Bagi calon prajurit wanita, memahami alur pendaftaran kowad 2026 tetap penting karena pola persiapan dokumen, tahapan registrasi online, dan validasi di Panda atau Ajendam masih menjadi dasar yang harus dikuasai. Dengan bekal informasi resmi, calon bisa menyiapkan diri lebih rapi untuk periode penerimaan berikutnya tanpa terburu-buru.
Daftar Isi
- Jadwal Pendaftaran Kowad 2026
- Syarat Daftar Kowad 2026
- Alur Daftar Kowad Online
- Persiapan Seleksi Setelah Daftar
Jadwal Pendaftaran Kowad 2026
Mengacu pada portal resmi rekrutmen TNI AD TA 2026, halaman Bintara PK TNI AD Gelombang I menampilkan status bahwa pendaftaran sudah ditutup. Artinya, secara data resmi 2026, pendaftaran kowad 2026 untuk gelombang yang ditampilkan di portal tersebut memang tidak lagi menerima registrasi baru.
Meski begitu, calon tetap perlu memantau menu pengumuman, persyaratan, jadwal, dan tata cara di situs resmi rekrutmen.
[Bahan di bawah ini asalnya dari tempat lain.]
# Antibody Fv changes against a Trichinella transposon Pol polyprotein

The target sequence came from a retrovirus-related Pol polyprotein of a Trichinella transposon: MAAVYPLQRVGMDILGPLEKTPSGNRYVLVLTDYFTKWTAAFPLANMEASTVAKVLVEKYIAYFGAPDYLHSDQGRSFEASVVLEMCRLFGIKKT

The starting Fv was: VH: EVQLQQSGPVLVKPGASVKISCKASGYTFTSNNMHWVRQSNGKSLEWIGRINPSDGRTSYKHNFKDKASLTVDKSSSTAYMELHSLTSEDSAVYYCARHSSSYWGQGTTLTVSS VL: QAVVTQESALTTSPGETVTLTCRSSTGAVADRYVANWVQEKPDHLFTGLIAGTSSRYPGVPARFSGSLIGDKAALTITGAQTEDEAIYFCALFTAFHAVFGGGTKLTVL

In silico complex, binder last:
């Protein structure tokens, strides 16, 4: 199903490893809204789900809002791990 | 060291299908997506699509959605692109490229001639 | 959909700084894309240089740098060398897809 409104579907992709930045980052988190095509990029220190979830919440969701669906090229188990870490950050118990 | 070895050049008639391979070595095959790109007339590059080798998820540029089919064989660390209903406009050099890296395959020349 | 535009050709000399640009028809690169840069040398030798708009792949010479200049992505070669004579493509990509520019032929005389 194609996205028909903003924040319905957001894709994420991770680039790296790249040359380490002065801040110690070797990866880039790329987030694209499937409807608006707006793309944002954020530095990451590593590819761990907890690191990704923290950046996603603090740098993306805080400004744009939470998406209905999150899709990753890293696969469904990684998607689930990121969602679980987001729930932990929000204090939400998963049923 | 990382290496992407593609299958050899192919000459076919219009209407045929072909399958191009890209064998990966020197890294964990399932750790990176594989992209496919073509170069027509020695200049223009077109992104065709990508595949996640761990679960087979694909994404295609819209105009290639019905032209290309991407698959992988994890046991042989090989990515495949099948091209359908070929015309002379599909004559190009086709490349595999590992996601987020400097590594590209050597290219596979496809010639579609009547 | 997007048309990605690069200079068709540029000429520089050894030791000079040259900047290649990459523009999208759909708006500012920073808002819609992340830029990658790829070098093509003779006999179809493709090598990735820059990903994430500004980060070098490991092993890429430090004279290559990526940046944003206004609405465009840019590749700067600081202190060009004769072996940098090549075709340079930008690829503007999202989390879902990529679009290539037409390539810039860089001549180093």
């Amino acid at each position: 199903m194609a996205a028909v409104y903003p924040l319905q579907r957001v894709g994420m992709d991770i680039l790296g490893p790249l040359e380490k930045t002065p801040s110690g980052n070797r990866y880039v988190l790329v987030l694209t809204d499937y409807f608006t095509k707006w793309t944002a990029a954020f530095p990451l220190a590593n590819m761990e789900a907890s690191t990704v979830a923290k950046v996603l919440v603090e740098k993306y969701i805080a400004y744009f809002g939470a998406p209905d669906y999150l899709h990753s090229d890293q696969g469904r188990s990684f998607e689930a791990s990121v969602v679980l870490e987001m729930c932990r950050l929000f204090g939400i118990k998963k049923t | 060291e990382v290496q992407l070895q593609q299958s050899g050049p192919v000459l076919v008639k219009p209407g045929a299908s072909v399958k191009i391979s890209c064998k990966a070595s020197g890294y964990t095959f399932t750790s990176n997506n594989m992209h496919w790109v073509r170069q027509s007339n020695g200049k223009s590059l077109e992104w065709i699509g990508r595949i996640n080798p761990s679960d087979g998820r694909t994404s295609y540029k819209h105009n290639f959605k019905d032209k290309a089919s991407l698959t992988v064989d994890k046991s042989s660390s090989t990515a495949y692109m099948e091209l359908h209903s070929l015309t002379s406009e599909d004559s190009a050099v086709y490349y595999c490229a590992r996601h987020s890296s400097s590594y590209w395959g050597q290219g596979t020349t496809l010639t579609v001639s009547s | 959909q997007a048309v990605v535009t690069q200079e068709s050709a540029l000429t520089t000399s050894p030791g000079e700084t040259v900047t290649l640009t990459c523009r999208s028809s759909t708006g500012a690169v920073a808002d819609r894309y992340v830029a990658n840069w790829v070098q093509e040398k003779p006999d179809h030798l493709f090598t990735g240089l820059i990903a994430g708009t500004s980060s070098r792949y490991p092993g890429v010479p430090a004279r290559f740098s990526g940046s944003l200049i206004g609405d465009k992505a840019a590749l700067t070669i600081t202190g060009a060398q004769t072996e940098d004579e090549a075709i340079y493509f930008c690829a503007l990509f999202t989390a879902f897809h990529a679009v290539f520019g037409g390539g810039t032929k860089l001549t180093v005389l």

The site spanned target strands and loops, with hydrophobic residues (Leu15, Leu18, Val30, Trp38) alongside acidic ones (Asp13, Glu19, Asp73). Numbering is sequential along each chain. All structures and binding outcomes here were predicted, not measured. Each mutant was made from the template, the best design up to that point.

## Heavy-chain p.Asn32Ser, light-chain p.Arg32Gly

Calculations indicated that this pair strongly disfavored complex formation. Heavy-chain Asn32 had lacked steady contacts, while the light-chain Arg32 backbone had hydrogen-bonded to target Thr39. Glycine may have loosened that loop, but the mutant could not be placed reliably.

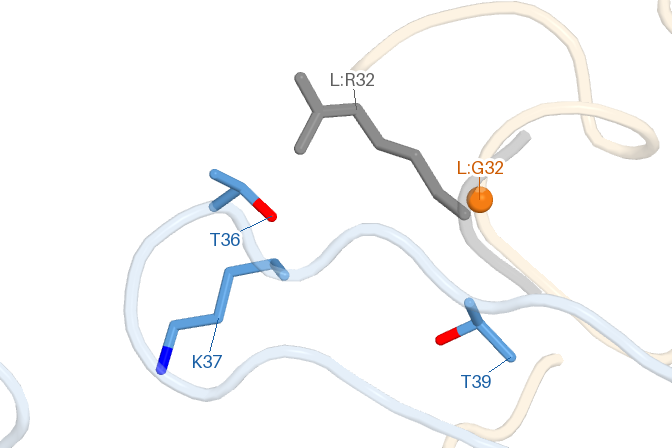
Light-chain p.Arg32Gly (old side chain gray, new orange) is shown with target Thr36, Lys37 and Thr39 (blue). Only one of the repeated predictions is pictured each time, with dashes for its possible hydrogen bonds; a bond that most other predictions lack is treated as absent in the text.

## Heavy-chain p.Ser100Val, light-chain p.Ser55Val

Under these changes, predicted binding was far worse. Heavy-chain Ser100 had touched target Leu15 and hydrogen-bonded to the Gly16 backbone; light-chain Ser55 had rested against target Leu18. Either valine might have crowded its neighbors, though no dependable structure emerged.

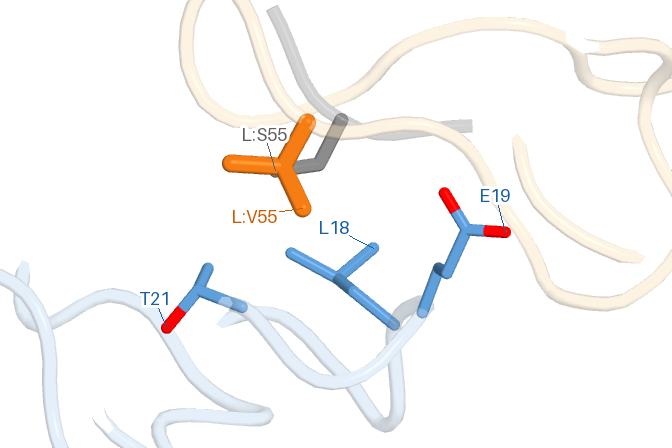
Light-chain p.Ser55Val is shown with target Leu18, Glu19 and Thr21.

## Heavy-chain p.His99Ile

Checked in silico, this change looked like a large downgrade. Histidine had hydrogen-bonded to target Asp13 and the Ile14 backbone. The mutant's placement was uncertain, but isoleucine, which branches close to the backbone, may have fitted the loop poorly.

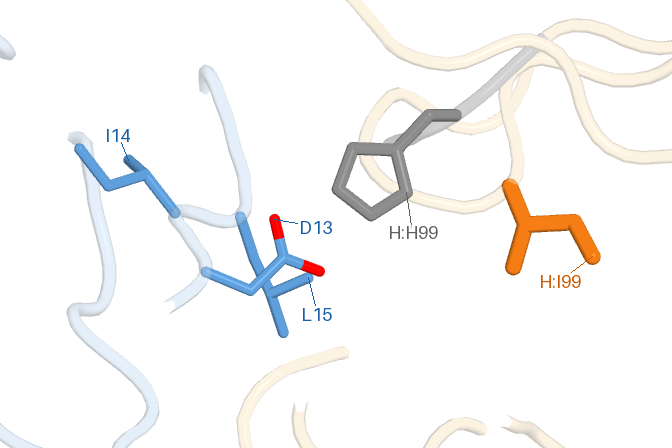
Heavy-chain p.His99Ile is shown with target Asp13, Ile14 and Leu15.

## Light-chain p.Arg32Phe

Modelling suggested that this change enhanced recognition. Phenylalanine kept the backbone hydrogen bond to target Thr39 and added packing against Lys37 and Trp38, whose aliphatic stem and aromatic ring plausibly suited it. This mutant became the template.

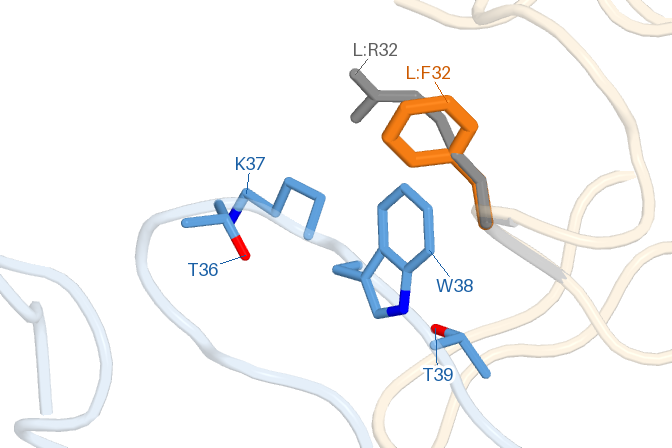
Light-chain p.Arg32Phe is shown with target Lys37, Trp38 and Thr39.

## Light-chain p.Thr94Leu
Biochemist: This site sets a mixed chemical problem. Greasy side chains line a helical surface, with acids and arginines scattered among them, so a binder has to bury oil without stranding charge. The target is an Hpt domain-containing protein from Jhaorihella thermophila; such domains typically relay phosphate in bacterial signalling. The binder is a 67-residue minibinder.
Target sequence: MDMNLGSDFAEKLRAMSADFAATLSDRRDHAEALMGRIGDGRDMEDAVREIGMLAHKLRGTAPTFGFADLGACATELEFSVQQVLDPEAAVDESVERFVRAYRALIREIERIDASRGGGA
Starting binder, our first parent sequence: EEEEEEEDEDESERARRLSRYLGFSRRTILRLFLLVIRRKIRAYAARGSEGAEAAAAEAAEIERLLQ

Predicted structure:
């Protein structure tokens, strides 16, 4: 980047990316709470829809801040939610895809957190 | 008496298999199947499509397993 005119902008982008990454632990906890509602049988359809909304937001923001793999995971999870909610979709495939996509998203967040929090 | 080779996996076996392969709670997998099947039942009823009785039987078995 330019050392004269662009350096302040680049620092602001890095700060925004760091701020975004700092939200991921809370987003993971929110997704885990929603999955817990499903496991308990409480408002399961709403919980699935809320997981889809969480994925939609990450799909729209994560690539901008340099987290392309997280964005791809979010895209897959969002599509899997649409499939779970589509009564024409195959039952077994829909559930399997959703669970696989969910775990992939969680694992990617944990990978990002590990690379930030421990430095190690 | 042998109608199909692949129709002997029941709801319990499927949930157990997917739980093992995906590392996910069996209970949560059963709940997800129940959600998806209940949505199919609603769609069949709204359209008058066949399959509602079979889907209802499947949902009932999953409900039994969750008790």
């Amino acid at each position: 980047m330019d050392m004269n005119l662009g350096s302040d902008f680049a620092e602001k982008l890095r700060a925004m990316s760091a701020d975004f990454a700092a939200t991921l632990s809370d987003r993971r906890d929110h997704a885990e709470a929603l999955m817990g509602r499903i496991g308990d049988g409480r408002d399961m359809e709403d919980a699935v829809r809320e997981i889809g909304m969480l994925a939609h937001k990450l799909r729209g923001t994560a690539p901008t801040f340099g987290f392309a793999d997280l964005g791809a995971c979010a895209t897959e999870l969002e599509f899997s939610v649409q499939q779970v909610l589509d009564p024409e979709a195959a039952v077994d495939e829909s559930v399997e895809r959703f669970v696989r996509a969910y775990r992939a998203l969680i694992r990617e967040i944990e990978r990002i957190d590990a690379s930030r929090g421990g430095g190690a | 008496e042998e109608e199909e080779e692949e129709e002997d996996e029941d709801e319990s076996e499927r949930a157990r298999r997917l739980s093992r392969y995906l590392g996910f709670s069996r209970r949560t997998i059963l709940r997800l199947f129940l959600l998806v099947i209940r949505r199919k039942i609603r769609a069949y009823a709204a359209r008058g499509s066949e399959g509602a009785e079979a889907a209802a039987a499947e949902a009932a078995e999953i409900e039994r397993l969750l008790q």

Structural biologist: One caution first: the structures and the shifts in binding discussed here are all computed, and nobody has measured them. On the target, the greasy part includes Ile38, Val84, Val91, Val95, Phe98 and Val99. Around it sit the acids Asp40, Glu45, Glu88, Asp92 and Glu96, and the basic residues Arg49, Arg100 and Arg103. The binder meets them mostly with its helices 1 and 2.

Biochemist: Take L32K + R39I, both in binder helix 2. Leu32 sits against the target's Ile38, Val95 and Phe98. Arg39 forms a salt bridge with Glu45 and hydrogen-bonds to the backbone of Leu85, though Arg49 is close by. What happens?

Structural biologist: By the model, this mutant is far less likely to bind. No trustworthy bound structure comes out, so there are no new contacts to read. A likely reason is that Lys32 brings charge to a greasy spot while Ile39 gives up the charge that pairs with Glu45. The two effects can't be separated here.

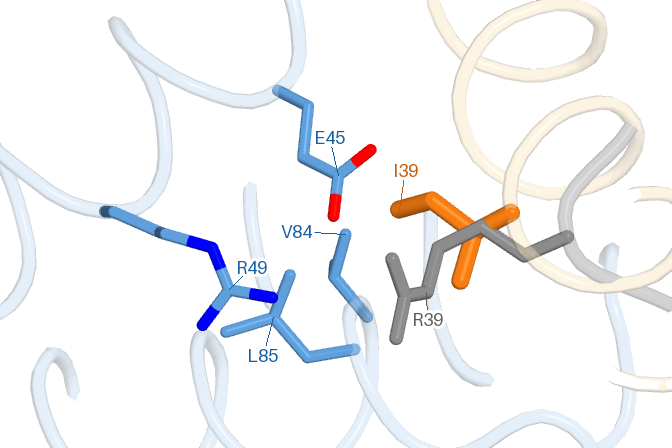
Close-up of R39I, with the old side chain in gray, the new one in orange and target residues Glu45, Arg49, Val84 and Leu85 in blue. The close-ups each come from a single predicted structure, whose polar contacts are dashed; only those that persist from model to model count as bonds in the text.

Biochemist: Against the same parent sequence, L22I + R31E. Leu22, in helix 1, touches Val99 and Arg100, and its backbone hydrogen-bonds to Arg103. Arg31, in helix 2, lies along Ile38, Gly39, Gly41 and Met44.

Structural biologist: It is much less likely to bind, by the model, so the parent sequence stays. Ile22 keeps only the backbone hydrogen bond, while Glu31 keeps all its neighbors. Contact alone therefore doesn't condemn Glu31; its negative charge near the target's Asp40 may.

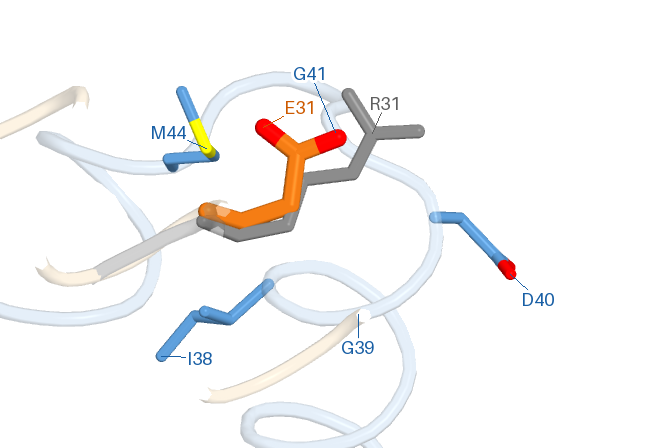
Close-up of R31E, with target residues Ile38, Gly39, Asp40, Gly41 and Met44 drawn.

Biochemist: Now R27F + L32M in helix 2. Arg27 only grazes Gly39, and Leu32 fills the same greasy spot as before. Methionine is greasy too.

Langkah ini penting karena pembaruan informasi biasanya menjadi acuan utama bagi peserta yang ingin mengikuti penerimaan berikutnya melalui jalur resmi TNI AD.
- Status gelombang pada portal resmi sudah ditutup
- Informasi terbaru wajib dipantau di situs resmi rekrutmen
- Jangan mengandalkan info tidak resmi dari perantara
- Semua proses rekrutmen TNI AD tidak dipungut biaya
Baca Juga: Jadwal Pendaftaran TNI AD Terbaru Siap Hadapi Seleksi Lanjutan!
Syarat Daftar Kowad 2026

Sebelum melakukan registrasi online, calon perlu menyiapkan dokumen utama yang ditampilkan pada portal pendaftaran TNI AD TA 2026. Dokumen yang diminta pada formulir persiapan pendaftaran mencakup KTP, Kartu Keluarga, BPJS atau KIS, ijazah, rapor SMA atau SMK atau MA kelas X sampai XII, data alamat, nomor telepon, dan informasi lokasi validasi.
Kelengkapan dokumen ini penting karena kesalahan data sejak awal bisa menghambat proses validasi. Calon juga perlu memastikan seluruh identitas dan data pendidikan konsisten agar saat datang ke Panda, Ajendam, Ajenrem, Kodam, Korem, atau Kodim yang menjadi titik validasi, prosesnya berjalan lebih lancar.
- KTP dan Kartu Keluarga
- BPJS atau KIS yang masih aktif
- Ijazah dan rapor kelas X sampai XII
- Nomor telepon dan alamat yang aktif
- Informasi lokasi validasi pendaftaran
Baca Juga: Marinir Adalah Kunci Pertahanan dengan Persiapan Seleksi Ketat!
Alur Daftar Kowad Online

Secara umum, alur pendaftaran pada portal resmi TNI AD dimulai dari registrasi melalui website rekrutmen, lalu calon mengisi formulir online dengan data yang lengkap dan benar. Setelah itu, peserta mencetak formulir daftar, blanko dinas, blanko rikmin, dan blanko riwayat hidup untuk dibawa dalam proses lanjutan sesuai petunjuk panitia.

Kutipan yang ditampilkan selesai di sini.